── Excerpted data
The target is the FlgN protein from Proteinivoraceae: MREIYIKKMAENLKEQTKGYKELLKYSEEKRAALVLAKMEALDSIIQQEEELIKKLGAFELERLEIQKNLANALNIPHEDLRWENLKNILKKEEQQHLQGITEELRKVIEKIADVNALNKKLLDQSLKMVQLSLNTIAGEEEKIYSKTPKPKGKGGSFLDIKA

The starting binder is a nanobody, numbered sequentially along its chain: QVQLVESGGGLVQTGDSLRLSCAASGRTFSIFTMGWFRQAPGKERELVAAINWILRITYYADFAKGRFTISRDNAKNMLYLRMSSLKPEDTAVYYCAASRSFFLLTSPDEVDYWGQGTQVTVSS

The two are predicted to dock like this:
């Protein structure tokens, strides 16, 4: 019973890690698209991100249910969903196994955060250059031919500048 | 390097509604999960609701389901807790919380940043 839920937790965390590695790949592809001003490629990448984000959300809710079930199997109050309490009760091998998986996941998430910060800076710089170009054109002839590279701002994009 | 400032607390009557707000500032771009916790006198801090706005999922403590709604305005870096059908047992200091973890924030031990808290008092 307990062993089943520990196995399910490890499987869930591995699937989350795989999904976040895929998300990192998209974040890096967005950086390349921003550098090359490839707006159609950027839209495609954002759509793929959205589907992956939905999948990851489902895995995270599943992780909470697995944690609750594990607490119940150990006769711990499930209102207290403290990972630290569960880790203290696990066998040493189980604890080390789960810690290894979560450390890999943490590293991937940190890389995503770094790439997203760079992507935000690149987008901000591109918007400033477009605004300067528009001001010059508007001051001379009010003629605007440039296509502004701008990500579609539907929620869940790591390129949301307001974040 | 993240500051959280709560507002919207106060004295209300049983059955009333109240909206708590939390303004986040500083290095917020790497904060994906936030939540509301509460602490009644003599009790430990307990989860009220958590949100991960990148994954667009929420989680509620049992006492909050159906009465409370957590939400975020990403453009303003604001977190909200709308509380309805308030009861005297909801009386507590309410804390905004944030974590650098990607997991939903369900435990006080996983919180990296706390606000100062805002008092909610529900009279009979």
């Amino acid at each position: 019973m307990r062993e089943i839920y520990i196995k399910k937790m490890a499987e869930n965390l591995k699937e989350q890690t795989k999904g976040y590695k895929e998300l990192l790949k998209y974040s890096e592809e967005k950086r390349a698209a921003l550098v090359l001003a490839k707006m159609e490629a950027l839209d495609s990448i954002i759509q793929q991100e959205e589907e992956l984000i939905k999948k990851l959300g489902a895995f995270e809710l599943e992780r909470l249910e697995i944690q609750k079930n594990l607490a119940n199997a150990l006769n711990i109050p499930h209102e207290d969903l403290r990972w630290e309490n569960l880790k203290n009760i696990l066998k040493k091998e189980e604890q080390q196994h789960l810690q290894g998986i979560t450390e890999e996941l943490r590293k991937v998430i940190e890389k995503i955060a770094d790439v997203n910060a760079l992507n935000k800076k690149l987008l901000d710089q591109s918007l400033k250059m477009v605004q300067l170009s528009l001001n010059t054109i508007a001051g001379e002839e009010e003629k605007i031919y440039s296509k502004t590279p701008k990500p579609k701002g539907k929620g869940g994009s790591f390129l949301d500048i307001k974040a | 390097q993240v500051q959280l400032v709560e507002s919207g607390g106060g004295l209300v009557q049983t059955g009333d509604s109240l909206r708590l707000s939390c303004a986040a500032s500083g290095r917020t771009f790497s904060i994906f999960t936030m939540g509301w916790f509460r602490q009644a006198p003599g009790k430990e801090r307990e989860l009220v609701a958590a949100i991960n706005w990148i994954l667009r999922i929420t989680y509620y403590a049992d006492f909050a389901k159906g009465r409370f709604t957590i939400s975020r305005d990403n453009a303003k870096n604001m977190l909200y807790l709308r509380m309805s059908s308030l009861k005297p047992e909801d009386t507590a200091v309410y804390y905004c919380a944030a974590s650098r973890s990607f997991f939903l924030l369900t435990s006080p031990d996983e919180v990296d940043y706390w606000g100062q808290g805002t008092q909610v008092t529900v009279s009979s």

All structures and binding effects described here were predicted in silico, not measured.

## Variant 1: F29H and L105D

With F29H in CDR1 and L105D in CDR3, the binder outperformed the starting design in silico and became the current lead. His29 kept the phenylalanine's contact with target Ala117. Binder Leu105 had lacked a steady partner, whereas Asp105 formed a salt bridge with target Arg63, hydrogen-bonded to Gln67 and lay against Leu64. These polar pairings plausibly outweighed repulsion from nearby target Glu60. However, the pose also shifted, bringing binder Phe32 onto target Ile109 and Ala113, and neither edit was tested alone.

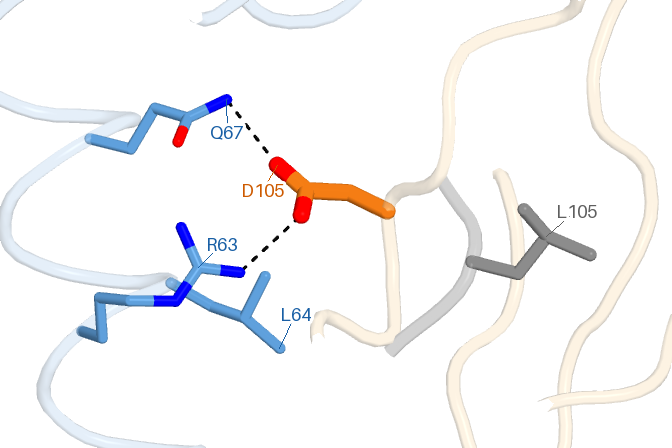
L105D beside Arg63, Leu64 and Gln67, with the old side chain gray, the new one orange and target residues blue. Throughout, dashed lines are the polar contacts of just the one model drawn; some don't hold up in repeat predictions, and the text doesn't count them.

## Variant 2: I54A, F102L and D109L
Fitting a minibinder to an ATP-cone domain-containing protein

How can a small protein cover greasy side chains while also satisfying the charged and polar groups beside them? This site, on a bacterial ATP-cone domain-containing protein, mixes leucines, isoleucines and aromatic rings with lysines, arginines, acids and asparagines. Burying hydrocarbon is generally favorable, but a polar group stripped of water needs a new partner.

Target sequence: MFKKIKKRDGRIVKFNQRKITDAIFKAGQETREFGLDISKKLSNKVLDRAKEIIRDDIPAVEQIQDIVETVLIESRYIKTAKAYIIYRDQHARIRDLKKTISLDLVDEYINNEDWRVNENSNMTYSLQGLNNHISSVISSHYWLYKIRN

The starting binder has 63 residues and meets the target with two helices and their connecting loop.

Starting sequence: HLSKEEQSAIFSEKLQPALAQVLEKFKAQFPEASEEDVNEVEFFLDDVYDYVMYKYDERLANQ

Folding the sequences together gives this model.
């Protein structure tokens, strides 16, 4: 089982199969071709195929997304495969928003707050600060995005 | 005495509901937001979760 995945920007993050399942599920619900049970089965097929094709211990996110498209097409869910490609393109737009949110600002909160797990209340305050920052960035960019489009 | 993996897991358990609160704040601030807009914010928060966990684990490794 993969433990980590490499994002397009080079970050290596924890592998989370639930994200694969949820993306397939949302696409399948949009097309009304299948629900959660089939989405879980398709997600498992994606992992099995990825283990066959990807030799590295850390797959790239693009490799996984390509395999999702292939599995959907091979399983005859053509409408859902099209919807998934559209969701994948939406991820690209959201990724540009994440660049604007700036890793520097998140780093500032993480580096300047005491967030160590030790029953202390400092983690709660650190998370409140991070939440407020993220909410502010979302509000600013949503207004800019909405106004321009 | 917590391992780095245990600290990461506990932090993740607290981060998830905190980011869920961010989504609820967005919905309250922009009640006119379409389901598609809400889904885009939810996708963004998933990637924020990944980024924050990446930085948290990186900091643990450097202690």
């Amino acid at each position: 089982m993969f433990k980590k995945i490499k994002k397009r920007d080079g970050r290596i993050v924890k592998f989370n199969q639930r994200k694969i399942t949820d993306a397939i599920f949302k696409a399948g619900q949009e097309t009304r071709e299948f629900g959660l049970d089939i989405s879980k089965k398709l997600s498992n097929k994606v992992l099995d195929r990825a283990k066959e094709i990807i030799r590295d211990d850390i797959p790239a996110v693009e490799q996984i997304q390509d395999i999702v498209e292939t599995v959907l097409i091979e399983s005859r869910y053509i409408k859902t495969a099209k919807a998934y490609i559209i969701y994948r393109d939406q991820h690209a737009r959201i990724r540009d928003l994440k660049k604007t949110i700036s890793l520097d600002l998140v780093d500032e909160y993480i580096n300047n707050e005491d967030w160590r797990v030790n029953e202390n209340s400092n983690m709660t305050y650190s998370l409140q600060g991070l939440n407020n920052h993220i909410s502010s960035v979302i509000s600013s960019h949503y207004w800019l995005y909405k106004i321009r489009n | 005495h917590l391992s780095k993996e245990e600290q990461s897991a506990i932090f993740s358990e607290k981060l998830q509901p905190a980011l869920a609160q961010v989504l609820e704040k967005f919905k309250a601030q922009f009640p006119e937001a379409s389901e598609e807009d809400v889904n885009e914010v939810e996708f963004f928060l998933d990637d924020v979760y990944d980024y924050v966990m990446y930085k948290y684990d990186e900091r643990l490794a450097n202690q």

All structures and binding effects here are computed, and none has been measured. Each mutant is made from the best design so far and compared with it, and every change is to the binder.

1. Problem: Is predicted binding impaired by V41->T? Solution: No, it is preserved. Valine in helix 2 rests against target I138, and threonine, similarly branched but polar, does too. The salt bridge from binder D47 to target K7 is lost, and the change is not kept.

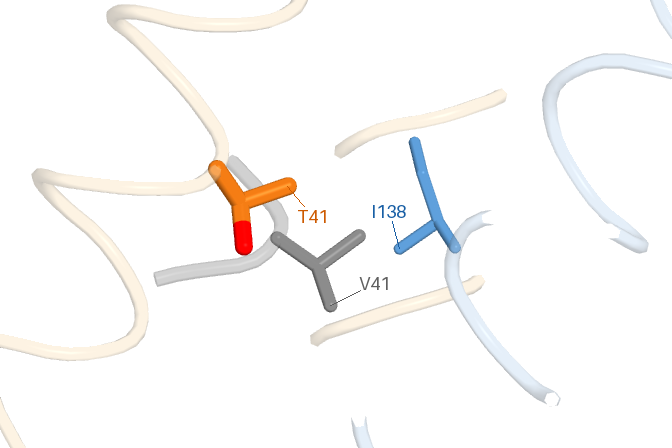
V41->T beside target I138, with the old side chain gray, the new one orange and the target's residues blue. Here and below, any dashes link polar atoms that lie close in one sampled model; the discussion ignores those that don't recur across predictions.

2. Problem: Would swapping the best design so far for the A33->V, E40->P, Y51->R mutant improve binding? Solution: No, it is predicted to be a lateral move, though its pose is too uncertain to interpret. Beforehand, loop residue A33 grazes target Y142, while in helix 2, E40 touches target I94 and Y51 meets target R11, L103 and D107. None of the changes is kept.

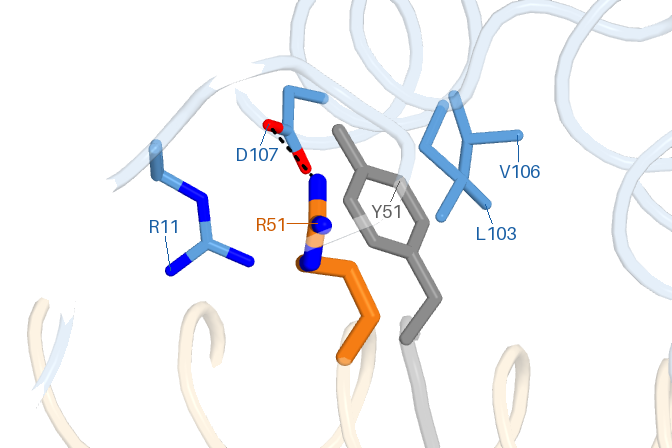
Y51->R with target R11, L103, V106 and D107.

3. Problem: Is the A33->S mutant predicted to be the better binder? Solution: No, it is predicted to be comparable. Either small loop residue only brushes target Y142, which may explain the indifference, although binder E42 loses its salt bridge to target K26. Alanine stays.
────
Quote exactly the first line of the data and every line after it through the one holding "The two are".

**Expected answer:**
The target is the FlgN protein from Proteinivoraceae: MREIYIKKMAENLKEQTKGYKELLKYSEEKRAALVLAKMEALDSIIQQEEELIKKLGAFELERLEIQKNLANALNIPHEDLRWENLKNILKKEEQQHLQGITEELRKVIEKIADVNALNKKLLDQSLKMVQLSLNTIAGEEEKIYSKTPKPKGKGGSFLDIKA

The starting binder is a nanobody, numbered sequentially along its chain: QVQLVESGGGLVQTGDSLRLSCAASGRTFSIFTMGWFRQAPGKERELVAAINWILRITYYADFAKGRFTISRDNAKNMLYLRMSSLKPEDTAVYYCAASRSFFLLTSPDEVDYWGQGTQVTVSS

The two are predicted to dock like this:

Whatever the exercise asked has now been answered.